Exercise directions: In the copy, include no images, and repeat each entry precisely as written.

Exercise input:
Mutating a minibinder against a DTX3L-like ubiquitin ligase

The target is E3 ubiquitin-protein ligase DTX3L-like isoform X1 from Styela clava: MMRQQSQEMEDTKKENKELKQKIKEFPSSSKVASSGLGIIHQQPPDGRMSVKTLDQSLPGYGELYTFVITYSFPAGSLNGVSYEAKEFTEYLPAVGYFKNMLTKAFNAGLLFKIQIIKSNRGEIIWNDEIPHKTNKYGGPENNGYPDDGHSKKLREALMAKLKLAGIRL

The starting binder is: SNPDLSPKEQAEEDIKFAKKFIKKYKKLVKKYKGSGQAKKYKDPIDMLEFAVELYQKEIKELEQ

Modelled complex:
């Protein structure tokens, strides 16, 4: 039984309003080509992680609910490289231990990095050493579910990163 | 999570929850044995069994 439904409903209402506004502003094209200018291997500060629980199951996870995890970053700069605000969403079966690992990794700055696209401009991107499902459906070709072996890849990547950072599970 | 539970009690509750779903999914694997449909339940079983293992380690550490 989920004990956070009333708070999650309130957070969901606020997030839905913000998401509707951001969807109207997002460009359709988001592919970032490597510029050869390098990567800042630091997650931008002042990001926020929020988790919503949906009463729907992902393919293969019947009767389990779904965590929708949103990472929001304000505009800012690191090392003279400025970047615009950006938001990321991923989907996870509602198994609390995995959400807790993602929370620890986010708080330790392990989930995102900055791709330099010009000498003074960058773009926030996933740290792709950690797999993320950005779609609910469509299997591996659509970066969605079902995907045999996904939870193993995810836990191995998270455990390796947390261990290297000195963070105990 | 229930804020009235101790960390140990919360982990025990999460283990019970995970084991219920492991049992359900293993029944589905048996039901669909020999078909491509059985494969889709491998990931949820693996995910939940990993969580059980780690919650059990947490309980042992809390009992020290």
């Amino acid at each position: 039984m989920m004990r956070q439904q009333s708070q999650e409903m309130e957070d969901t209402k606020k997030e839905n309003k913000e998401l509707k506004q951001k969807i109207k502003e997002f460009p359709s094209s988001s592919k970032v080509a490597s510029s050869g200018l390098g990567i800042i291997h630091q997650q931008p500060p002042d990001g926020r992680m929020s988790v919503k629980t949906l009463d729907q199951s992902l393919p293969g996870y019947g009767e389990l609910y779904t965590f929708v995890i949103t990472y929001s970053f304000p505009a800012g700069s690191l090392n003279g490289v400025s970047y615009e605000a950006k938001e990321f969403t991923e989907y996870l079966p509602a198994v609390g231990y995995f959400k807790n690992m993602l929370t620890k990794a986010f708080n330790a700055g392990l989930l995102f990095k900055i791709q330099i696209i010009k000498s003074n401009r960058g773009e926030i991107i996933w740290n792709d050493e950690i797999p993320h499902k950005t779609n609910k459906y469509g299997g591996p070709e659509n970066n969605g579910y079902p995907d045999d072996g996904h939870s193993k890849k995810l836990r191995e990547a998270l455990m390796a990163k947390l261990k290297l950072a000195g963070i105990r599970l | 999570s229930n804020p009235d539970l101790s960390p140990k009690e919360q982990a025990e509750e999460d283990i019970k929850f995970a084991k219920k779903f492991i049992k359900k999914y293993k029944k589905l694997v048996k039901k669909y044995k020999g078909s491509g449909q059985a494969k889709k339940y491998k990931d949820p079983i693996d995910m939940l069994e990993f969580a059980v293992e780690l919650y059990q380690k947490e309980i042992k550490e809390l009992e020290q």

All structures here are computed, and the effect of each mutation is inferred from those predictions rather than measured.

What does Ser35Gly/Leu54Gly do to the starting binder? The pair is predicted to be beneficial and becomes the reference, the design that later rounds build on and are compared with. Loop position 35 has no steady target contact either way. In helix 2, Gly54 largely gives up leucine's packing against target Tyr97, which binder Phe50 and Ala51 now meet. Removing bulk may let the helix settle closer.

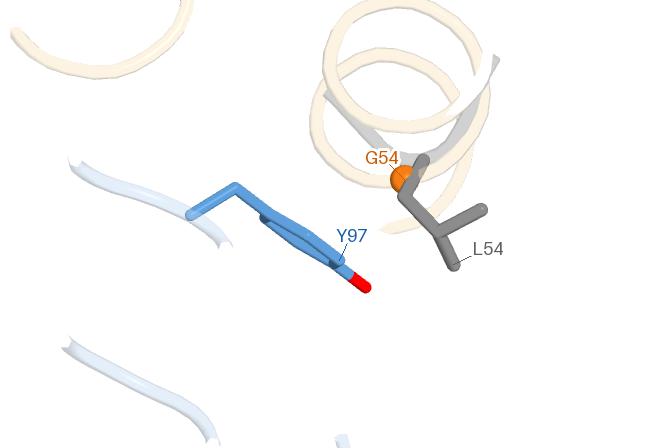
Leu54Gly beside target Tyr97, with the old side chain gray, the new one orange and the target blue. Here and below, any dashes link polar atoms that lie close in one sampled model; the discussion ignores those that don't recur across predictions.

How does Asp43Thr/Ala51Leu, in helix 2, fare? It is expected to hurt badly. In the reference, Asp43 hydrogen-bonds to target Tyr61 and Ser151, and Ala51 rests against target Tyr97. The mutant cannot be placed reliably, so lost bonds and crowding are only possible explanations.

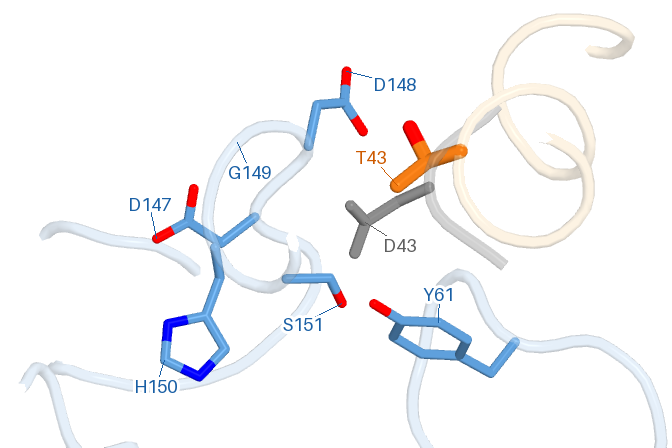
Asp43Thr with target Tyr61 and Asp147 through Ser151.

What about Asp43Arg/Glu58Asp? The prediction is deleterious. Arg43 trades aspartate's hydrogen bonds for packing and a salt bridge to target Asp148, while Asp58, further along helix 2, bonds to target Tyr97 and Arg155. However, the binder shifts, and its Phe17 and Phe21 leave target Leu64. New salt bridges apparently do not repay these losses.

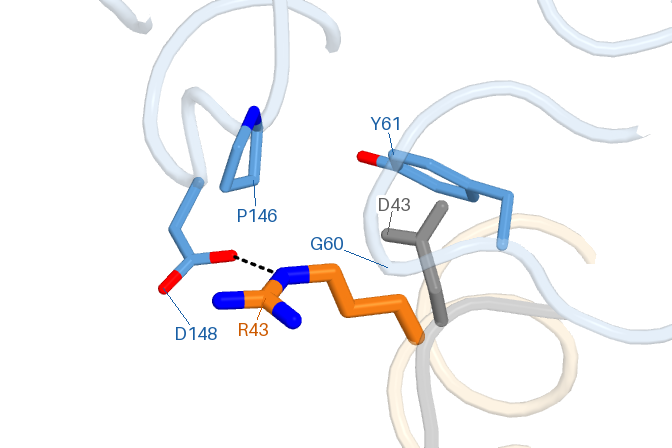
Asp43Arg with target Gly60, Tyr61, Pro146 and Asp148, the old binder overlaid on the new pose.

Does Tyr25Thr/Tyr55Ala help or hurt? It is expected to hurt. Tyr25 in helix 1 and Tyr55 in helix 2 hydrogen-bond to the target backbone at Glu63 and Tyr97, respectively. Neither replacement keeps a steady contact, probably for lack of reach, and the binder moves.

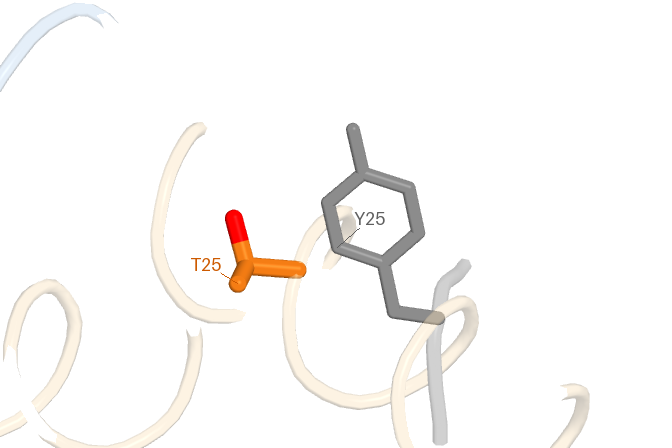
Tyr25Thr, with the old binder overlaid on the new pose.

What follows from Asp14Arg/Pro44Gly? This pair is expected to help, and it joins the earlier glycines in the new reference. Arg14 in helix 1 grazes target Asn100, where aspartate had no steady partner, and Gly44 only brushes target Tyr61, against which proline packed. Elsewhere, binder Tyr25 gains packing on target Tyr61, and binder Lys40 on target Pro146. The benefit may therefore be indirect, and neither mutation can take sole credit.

Answer for the task:
Mutating a minibinder against a DTX3L-like ubiquitin ligase

The target is E3 ubiquitin-protein ligase DTX3L-like isoform X1 from Styela clava: MMRQQSQEMEDTKKENKELKQKIKEFPSSSKVASSGLGIIHQQPPDGRMSVKTLDQSLPGYGELYTFVITYSFPAGSLNGVSYEAKEFTEYLPAVGYFKNMLTKAFNAGLLFKIQIIKSNRGEIIWNDEIPHKTNKYGGPENNGYPDDGHSKKLREALMAKLKLAGIRL

The starting binder is: SNPDLSPKEQAEEDIKFAKKFIKKYKKLVKKYKGSGQAKKYKDPIDMLEFAVELYQKEIKELEQ

Modelled complex:
């Protein structure tokens, strides 16, 4: 039984309003080509992680609910490289231990990095050493579910990163 | 999570929850044995069994 439904409903209402506004502003094209200018291997500060629980199951996870995890970053700069605000969403079966690992990794700055696209401009991107499902459906070709072996890849990547950072599970 | 539970009690509750779903999914694997449909339940079983293992380690550490 989920004990956070009333708070999650309130957070969901606020997030839905913000998401509707951001969807109207997002460009359709988001592919970032490597510029050869390098990567800042630091997650931008002042990001926020929020988790919503949906009463729907992902393919293969019947009767389990779904965590929708949103990472929001304000505009800012690191090392003279400025970047615009950006938001990321991923989907996870509602198994609390995995959400807790993602929370620890986010708080330790392990989930995102900055791709330099010009000498003074960058773009926030996933740290792709950690797999993320950005779609609910469509299997591996659509970066969605079902995907045999996904939870193993995810836990191995998270455990390796947390261990290297000195963070105990 | 229930804020009235101790960390140990919360982990025990999460283990019970995970084991219920492991049992359900293993029944589905048996039901669909020999078909491509059985494969889709491998990931949820693996995910939940990993969580059980780690919650059990947490309980042992809390009992020290």
């Amino acid at each position: 039984m989920m004990r956070q439904q009333s708070q999650e409903m309130e957070d969901t209402k606020k997030e839905n309003k913000e998401l509707k506004q951001k969807i109207k502003e997002f460009p359709s094209s988001s592919k970032v080509a490597s510029s050869g200018l390098g990567i800042i291997h630091q997650q931008p500060p002042d990001g926020r992680m929020s988790v919503k629980t949906l009463d729907q199951s992902l393919p293969g996870y019947g009767e389990l609910y779904t965590f929708v995890i949103t990472y929001s970053f304000p505009a800012g700069s690191l090392n003279g490289v400025s970047y615009e605000a950006k938001e990321f969403t991923e989907y996870l079966p509602a198994v609390g231990y995995f959400k807790n690992m993602l929370t620890k990794a986010f708080n330790a700055g392990l989930l995102f990095k900055i791709q330099i696209i010009k000498s003074n401009r960058g773009e926030i991107i996933w740290n792709d050493e950690i797999p993320h499902k950005t779609n609910k459906y469509g299997g591996p070709e659509n970066n969605g579910y079902p995907d045999d072996g996904h939870s193993k890849k995810l836990r191995e990547a998270l455990m390796a990163k947390l261990k290297l950072a000195g963070i105990r599970l | 999570s229930n804020p009235d539970l101790s960390p140990k009690e919360q982990a025990e509750e999460d283990i019970k929850f995970a084991k219920k779903f492991i049992k359900k999914y293993k029944k589905l694997v048996k039901k669909y044995k020999g078909s491509g449909q059985a494969k889709k339940y491998k990931d949820p079983i693996d995910m939940l069994e990993f969580a059980v293992e780690l919650y059990q380690k947490e309980i042992k550490e809390l009992e020290q």

All structures here are computed, and the effect of each mutation is inferred from those predictions rather than measured.

What does Ser35Gly/Leu54Gly do to the starting binder? The pair is predicted to be beneficial and becomes the reference, the design that later rounds build on and are compared with. Loop position 35 has no steady target contact either way. In helix 2, Gly54 largely gives up leucine's packing against target Tyr97, which binder Phe50 and Ala51 now meet. Removing bulk may let the helix settle closer.

Leu54Gly beside target Tyr97, with the old side chain gray, the new one orange and the target blue. Here and below, any dashes link polar atoms that lie close in one sampled model; the discussion ignores those that don't recur across predictions.

How does Asp43Thr/Ala51Leu, in helix 2, fare? It is expected to hurt badly. In the reference, Asp43 hydrogen-bonds to target Tyr61 and Ser151, and Ala51 rests against target Tyr97. The mutant cannot be placed reliably, so lost bonds and crowding are only possible explanations.

Asp43Thr with target Tyr61 and Asp147 through Ser151.

What about Asp43Arg/Glu58Asp? The prediction is deleterious. Arg43 trades aspartate's hydrogen bonds for packing and a salt bridge to target Asp148, while Asp58, further along helix 2, bonds to target Tyr97 and Arg155. However, the binder shifts, and its Phe17 and Phe21 leave target Leu64. New salt bridges apparently do not repay these losses.

Asp43Arg with target Gly60, Tyr61, Pro146 and Asp148, the old binder overlaid on the new pose.

Does Tyr25Thr/Tyr55Ala help or hurt? It is expected to hurt. Tyr25 in helix 1 and Tyr55 in helix 2 hydrogen-bond to the target backbone at Glu63 and Tyr97, respectively. Neither replacement keeps a steady contact, probably for lack of reach, and the binder moves.

Tyr25Thr, with the old binder overlaid on the new pose.

What follows from Asp14Arg/Pro44Gly? This pair is expected to help, and it joins the earlier glycines in the new reference. Arg14 in helix 1 grazes target Asn100, where aspartate had no steady partner, and Gly44 only brushes target Tyr61, against which proline packed. Elsewhere, binder Tyr25 gains packing on target Tyr61, and binder Lys40 on target Pro146. The benefit may therefore be indirect, and neither mutation can take sole credit.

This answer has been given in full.